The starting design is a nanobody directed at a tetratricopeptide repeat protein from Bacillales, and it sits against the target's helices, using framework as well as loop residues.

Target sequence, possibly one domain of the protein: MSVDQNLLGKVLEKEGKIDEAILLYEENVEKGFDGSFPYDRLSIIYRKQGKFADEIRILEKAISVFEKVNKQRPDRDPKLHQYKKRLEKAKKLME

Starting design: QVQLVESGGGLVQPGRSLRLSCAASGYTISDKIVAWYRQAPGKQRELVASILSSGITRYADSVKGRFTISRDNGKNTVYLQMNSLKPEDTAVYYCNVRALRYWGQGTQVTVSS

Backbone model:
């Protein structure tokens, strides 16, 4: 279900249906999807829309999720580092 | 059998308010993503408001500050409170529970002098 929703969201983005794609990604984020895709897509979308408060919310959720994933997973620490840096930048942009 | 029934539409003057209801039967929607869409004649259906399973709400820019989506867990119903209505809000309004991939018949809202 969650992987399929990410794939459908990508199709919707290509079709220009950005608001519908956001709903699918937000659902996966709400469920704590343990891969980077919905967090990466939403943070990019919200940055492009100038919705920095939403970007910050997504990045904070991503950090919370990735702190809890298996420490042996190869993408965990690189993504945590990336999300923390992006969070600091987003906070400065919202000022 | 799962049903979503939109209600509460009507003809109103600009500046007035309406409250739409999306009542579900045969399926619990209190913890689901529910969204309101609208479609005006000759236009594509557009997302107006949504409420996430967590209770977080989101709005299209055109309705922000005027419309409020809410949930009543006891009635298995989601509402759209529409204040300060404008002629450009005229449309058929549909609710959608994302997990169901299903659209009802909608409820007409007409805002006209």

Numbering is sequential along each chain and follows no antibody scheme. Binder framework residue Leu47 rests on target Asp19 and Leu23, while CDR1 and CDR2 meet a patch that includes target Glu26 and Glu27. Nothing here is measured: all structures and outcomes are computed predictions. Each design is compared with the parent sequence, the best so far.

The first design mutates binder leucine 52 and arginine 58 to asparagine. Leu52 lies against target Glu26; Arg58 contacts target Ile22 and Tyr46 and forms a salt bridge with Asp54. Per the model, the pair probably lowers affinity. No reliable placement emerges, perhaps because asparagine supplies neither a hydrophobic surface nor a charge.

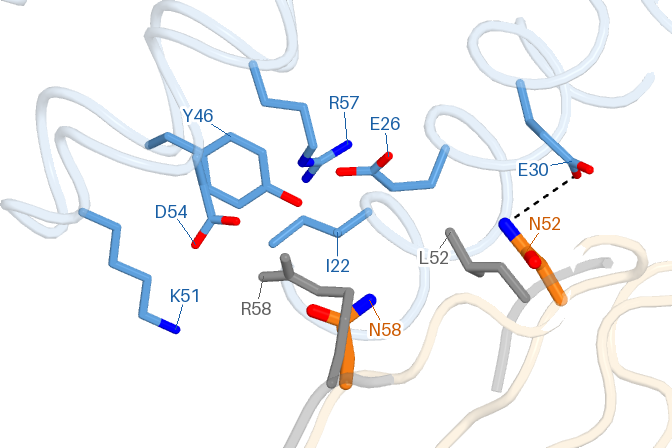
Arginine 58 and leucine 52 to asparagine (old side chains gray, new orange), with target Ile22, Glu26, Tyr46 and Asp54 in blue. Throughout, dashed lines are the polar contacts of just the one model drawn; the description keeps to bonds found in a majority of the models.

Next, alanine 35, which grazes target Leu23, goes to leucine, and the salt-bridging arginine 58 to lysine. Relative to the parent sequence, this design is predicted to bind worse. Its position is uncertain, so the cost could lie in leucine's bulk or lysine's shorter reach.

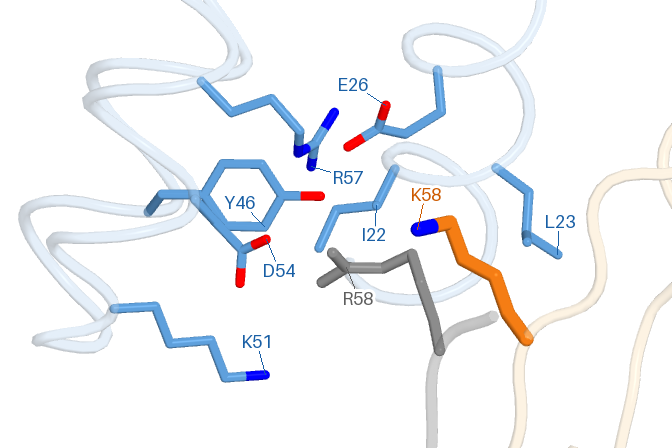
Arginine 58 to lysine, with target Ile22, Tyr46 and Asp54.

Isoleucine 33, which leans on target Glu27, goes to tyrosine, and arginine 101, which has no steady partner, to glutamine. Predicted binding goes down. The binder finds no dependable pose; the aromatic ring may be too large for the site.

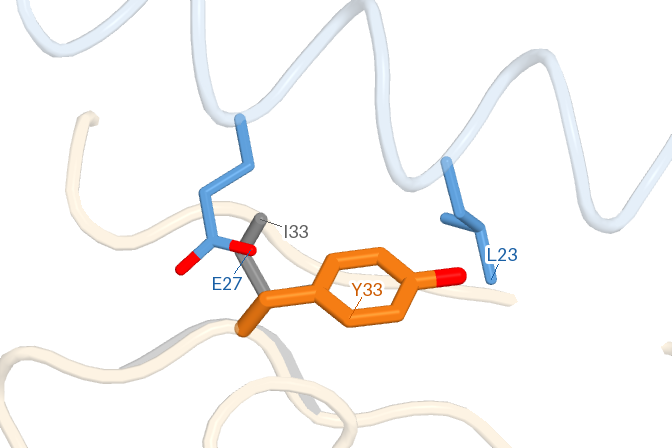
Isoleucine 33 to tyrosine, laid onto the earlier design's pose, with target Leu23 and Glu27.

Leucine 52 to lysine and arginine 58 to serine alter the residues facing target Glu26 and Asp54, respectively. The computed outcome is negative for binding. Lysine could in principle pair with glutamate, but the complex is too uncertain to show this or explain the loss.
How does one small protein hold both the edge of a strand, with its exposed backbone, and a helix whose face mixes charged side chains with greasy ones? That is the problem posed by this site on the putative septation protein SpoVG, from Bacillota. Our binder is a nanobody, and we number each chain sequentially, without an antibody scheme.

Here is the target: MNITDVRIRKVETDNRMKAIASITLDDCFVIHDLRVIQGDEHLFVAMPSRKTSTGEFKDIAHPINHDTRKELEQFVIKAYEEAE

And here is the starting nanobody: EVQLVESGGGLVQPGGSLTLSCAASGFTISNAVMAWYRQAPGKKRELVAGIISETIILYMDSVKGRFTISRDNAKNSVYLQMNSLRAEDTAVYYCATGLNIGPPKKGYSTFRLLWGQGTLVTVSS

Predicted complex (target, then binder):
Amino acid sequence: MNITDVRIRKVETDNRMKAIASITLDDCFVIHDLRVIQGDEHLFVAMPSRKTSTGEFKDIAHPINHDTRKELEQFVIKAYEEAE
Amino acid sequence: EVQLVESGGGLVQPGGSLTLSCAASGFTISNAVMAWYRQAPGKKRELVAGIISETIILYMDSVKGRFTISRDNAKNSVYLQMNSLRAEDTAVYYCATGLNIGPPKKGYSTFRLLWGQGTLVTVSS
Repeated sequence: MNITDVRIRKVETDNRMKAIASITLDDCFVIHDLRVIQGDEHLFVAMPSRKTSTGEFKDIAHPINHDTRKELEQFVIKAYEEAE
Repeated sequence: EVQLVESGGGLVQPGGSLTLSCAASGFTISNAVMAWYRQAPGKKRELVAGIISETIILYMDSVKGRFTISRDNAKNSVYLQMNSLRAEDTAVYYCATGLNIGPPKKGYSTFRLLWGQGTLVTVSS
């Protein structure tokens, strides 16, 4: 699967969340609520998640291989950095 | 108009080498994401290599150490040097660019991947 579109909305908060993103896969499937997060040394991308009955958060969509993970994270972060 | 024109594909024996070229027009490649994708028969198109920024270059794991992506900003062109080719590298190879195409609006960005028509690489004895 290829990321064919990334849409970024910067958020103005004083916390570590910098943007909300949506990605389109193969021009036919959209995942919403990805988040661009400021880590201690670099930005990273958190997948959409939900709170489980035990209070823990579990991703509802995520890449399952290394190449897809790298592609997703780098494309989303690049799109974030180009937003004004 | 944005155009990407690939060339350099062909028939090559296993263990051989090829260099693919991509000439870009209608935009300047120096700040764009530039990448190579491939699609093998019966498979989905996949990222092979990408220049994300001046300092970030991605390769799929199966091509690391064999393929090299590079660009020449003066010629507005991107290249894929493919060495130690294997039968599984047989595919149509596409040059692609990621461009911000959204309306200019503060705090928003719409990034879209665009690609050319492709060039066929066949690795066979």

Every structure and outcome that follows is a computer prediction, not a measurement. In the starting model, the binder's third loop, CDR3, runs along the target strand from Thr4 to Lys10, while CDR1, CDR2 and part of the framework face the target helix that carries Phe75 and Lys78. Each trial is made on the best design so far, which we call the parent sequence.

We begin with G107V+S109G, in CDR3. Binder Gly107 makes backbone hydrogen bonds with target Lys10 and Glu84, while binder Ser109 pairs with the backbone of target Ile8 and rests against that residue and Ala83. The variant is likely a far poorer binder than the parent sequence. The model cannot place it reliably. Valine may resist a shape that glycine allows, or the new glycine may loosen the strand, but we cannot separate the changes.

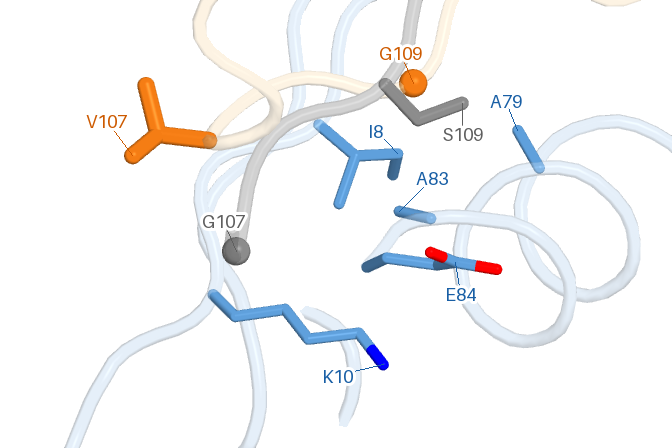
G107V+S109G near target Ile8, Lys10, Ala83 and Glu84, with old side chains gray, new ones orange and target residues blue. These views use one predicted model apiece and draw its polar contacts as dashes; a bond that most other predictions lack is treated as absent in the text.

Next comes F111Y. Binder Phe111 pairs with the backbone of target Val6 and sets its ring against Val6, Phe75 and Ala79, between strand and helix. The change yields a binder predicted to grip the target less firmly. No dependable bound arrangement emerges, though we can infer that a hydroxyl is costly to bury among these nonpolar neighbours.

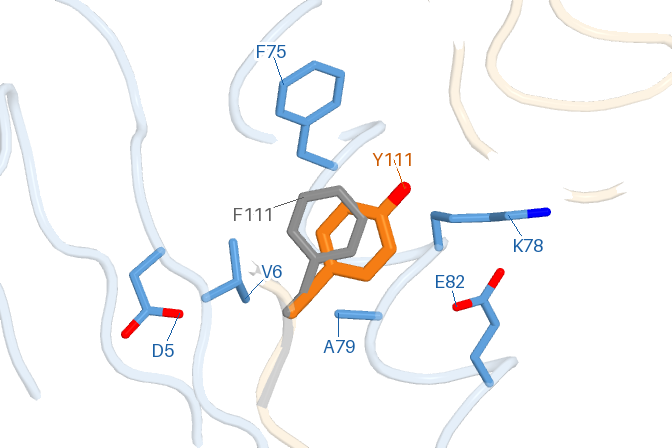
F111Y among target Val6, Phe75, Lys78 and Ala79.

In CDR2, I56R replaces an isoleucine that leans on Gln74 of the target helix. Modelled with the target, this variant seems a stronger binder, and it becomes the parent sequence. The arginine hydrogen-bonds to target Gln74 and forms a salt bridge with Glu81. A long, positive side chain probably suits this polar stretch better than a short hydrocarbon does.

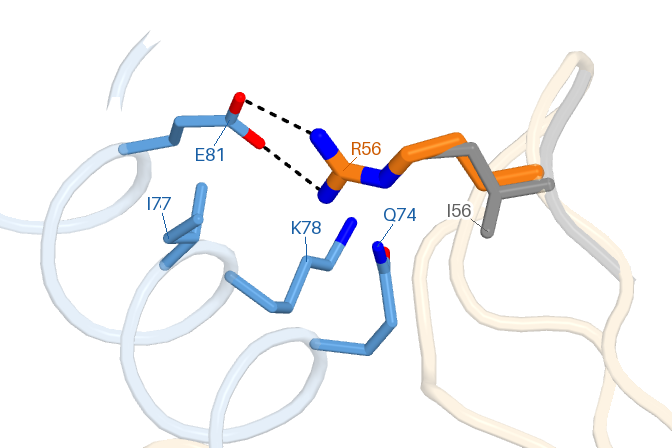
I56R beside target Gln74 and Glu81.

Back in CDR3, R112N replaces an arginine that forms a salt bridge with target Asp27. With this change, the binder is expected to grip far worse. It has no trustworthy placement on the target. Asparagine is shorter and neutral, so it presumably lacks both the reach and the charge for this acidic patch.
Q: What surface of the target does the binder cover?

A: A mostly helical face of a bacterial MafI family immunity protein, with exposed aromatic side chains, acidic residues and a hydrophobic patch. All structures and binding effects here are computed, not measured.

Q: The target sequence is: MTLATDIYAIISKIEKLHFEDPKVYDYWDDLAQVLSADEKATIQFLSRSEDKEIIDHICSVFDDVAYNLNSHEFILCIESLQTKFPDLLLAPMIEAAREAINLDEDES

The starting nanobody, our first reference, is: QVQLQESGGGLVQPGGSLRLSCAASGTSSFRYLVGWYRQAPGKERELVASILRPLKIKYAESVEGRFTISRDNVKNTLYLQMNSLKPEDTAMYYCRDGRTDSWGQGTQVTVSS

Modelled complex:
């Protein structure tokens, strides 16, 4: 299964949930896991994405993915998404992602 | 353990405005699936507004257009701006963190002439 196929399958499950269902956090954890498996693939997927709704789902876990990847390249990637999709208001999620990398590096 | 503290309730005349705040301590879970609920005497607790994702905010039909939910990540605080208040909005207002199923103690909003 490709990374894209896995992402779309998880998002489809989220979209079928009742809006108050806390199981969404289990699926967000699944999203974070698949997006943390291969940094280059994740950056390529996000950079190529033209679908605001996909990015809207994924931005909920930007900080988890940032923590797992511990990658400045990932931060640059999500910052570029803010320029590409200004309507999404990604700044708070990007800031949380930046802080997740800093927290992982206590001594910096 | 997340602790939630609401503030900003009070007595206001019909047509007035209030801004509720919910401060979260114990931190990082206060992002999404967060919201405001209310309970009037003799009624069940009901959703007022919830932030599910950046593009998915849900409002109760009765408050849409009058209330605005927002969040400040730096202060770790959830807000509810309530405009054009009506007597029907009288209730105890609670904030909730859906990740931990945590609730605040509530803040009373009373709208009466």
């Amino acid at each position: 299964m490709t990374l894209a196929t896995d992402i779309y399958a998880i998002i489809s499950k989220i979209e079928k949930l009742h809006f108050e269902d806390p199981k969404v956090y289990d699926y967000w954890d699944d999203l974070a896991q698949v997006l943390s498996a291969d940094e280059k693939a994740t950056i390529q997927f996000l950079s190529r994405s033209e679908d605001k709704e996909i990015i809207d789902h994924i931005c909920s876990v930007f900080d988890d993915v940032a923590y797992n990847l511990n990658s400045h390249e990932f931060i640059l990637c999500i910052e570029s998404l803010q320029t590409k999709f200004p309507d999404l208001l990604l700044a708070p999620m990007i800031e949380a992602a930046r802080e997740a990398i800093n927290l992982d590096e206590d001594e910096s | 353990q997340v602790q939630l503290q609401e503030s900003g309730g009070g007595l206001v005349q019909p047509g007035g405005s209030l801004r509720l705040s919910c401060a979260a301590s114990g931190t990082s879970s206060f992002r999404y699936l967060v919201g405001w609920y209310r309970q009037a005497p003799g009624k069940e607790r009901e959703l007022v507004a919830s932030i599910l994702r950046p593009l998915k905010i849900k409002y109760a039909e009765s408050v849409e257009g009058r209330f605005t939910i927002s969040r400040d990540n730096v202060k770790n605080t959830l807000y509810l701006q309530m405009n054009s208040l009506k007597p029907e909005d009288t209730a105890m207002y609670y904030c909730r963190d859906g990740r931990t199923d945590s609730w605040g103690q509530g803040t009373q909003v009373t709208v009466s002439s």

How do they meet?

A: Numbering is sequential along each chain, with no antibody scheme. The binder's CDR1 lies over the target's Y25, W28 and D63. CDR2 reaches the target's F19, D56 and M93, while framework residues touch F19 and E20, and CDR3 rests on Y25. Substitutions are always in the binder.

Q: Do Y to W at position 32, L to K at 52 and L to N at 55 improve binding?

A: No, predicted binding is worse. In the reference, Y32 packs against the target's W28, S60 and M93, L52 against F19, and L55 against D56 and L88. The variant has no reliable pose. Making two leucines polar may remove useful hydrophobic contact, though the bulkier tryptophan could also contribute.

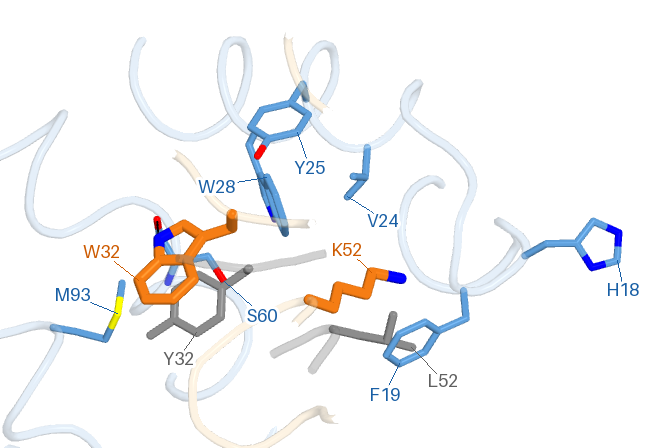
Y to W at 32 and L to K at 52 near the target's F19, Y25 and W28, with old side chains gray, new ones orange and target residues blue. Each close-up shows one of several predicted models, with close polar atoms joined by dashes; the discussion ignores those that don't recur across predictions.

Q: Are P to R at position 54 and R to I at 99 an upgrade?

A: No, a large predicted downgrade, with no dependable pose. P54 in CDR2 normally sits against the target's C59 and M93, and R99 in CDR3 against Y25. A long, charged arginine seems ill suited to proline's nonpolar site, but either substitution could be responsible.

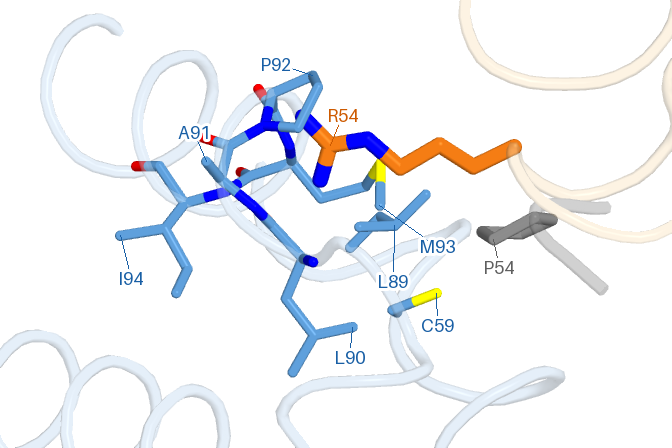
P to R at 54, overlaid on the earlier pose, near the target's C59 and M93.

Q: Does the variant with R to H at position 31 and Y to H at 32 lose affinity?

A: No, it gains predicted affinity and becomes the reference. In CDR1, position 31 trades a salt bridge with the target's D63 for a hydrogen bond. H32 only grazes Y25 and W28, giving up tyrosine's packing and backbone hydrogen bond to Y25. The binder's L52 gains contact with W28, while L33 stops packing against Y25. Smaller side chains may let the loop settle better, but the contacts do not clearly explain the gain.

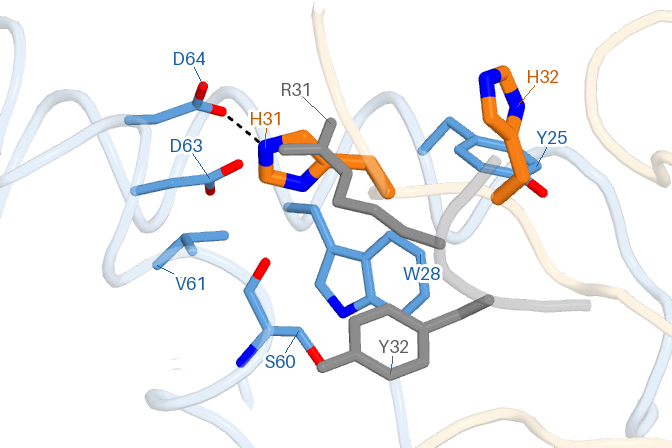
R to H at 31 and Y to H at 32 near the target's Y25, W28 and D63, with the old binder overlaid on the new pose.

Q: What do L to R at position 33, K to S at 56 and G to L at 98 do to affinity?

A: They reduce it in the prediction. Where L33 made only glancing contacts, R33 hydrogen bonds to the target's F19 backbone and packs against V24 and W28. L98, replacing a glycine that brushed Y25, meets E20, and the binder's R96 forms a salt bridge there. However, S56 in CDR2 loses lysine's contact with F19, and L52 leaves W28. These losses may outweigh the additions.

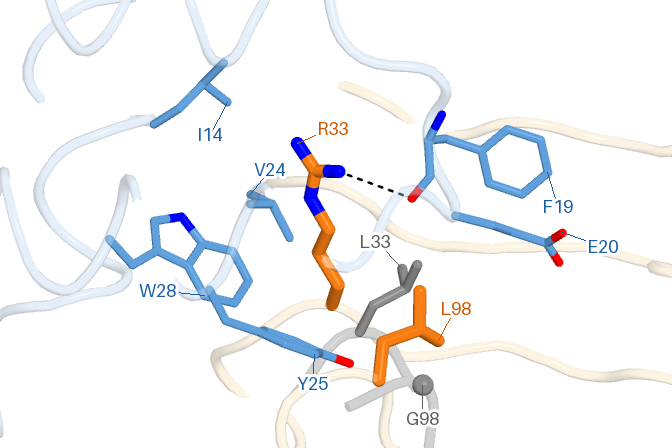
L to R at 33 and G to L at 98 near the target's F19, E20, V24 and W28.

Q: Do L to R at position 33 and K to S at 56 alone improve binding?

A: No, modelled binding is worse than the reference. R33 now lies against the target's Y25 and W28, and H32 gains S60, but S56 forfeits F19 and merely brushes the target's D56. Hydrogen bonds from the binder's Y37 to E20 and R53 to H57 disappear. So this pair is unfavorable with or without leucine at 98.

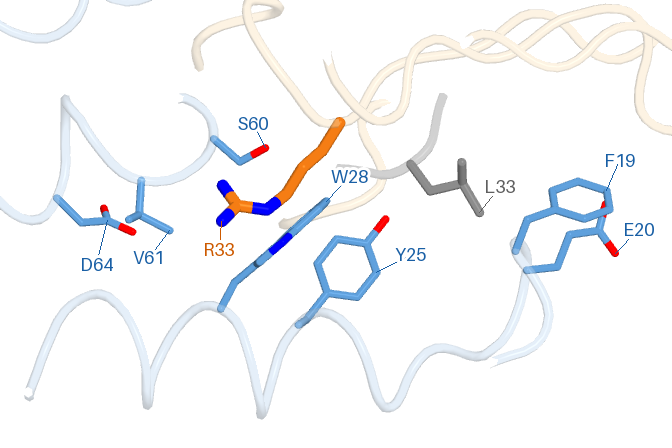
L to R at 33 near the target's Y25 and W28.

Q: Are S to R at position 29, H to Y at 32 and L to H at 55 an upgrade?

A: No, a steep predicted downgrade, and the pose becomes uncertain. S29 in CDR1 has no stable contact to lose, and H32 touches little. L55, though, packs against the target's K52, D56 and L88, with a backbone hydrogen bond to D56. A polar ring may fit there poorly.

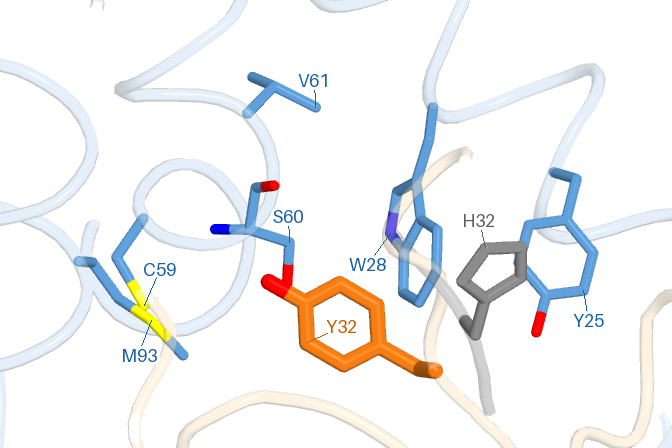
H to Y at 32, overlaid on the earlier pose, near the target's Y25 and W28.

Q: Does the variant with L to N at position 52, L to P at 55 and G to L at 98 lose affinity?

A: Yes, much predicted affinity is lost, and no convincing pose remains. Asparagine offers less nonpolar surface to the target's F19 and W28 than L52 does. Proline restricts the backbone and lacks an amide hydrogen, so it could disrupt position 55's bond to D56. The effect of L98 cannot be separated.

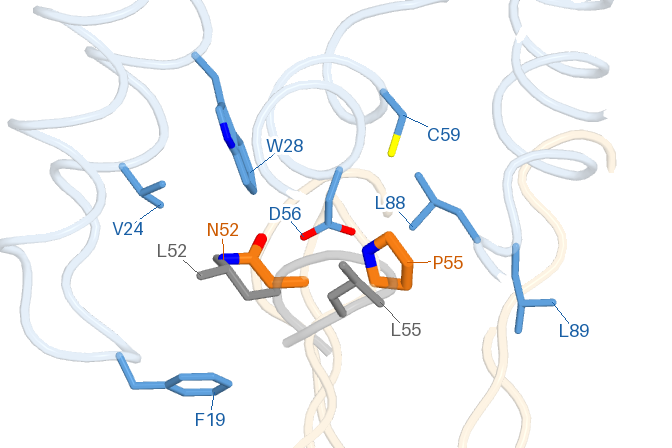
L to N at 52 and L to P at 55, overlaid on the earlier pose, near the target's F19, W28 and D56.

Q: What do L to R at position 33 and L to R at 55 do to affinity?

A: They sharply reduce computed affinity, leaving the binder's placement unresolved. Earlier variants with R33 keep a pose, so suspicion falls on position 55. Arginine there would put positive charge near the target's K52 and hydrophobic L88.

**Work to be completed:** Look through the records above and please copy every line in which the string "computed" occurs.

**Exercise output:**
Numbering is sequential along each chain and follows no antibody scheme. Binder framework residue Leu47 rests on target Asp19 and Leu23, while CDR1 and CDR2 meet a patch that includes target Glu26 and Glu27. Nothing here is measured: all structures and outcomes are computed predictions. Each design is compared with the parent sequence, the best so far.
Leucine 52 to lysine and arginine 58 to serine alter the residues facing target Glu26 and Asp54, respectively. The computed outcome is negative for binding. Lysine could in principle pair with glutamate, but the complex is too uncertain to show this or explain the loss.
A: A mostly helical face of a bacterial MafI family immunity protein, with exposed aromatic side chains, acidic residues and a hydrophobic patch. All structures and binding effects here are computed, not measured.
A: They sharply reduce computed affinity, leaving the binder's placement unresolved. Earlier variants with R33 keep a pose, so suspicion falls on position 55. Arginine there would put positive charge near the target's K52 and hydrophobic L88.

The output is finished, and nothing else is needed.